Your objective: After finding "Arg48 to Glu, beside" in the data, write out its line and all following lines without change, up to and including the last one. Leave out pictures.

===== Data for review =====

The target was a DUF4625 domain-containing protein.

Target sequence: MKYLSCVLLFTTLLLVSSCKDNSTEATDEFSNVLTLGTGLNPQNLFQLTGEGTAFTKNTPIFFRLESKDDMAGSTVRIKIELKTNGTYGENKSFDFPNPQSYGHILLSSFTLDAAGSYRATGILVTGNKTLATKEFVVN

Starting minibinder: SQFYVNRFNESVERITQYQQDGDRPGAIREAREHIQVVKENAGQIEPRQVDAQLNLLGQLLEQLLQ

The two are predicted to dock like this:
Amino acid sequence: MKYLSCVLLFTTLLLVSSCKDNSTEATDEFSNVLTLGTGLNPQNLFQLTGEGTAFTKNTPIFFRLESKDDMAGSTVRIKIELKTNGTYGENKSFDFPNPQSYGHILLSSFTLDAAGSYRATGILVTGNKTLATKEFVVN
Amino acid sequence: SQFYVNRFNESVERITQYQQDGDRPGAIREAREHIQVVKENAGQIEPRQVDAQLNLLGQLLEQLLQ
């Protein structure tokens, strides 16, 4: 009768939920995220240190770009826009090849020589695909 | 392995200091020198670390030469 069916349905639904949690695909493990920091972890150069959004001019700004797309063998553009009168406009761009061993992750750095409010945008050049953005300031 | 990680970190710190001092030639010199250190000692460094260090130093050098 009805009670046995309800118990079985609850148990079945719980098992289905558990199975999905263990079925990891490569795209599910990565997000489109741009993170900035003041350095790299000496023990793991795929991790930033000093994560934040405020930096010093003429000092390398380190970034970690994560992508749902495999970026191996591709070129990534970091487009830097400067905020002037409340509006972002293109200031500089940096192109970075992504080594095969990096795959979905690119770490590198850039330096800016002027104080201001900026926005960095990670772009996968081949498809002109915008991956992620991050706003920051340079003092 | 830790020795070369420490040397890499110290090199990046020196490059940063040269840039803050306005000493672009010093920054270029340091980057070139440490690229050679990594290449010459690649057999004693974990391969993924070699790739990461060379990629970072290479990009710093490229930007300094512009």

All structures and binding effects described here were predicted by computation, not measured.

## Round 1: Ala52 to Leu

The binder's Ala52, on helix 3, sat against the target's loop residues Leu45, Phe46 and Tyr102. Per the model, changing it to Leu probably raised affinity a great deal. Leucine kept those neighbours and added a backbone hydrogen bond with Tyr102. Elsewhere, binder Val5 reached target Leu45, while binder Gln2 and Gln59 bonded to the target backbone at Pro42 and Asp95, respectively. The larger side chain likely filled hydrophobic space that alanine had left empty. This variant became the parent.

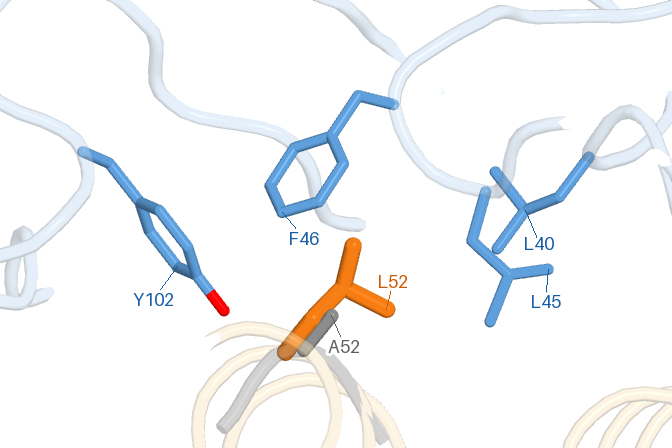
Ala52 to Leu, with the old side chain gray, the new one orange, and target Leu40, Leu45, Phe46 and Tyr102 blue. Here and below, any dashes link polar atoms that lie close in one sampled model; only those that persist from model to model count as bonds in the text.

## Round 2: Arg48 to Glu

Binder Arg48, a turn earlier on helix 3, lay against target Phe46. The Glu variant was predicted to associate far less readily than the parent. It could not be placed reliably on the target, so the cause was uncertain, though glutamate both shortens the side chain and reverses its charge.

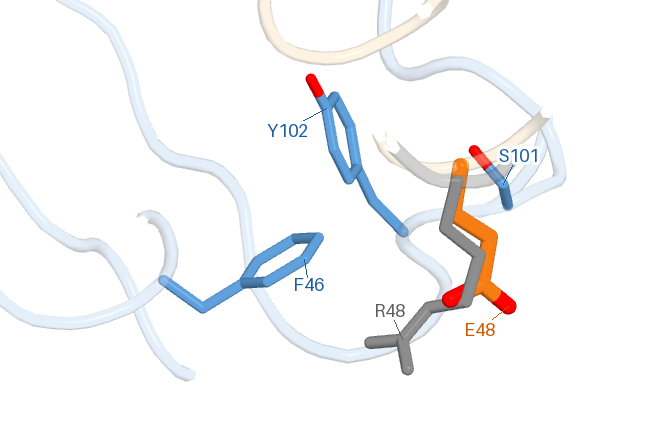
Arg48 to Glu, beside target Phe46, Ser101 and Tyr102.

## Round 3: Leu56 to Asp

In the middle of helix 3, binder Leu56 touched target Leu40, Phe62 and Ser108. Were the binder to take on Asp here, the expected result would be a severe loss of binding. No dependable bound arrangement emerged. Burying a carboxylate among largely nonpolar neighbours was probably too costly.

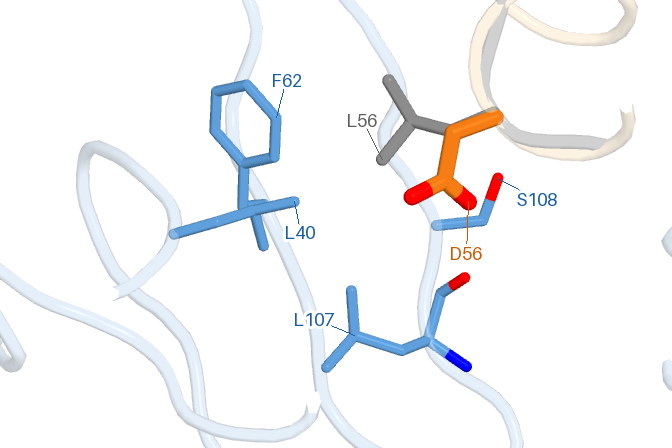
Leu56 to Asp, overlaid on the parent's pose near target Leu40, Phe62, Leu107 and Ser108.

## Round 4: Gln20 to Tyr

=====

Exercise response:
Arg48 to Glu, beside target Phe46, Ser101 and Tyr102.

## Round 3: Leu56 to Asp

In the middle of helix 3, binder Leu56 touched target Leu40, Phe62 and Ser108. Were the binder to take on Asp here, the expected result would be a severe loss of binding. No dependable bound arrangement emerged. Burying a carboxylate among largely nonpolar neighbours was probably too costly.

Leu56 to Asp, overlaid on the parent's pose near target Leu40, Phe62, Leu107 and Ser108.

## Round 4: Gln20 to Tyr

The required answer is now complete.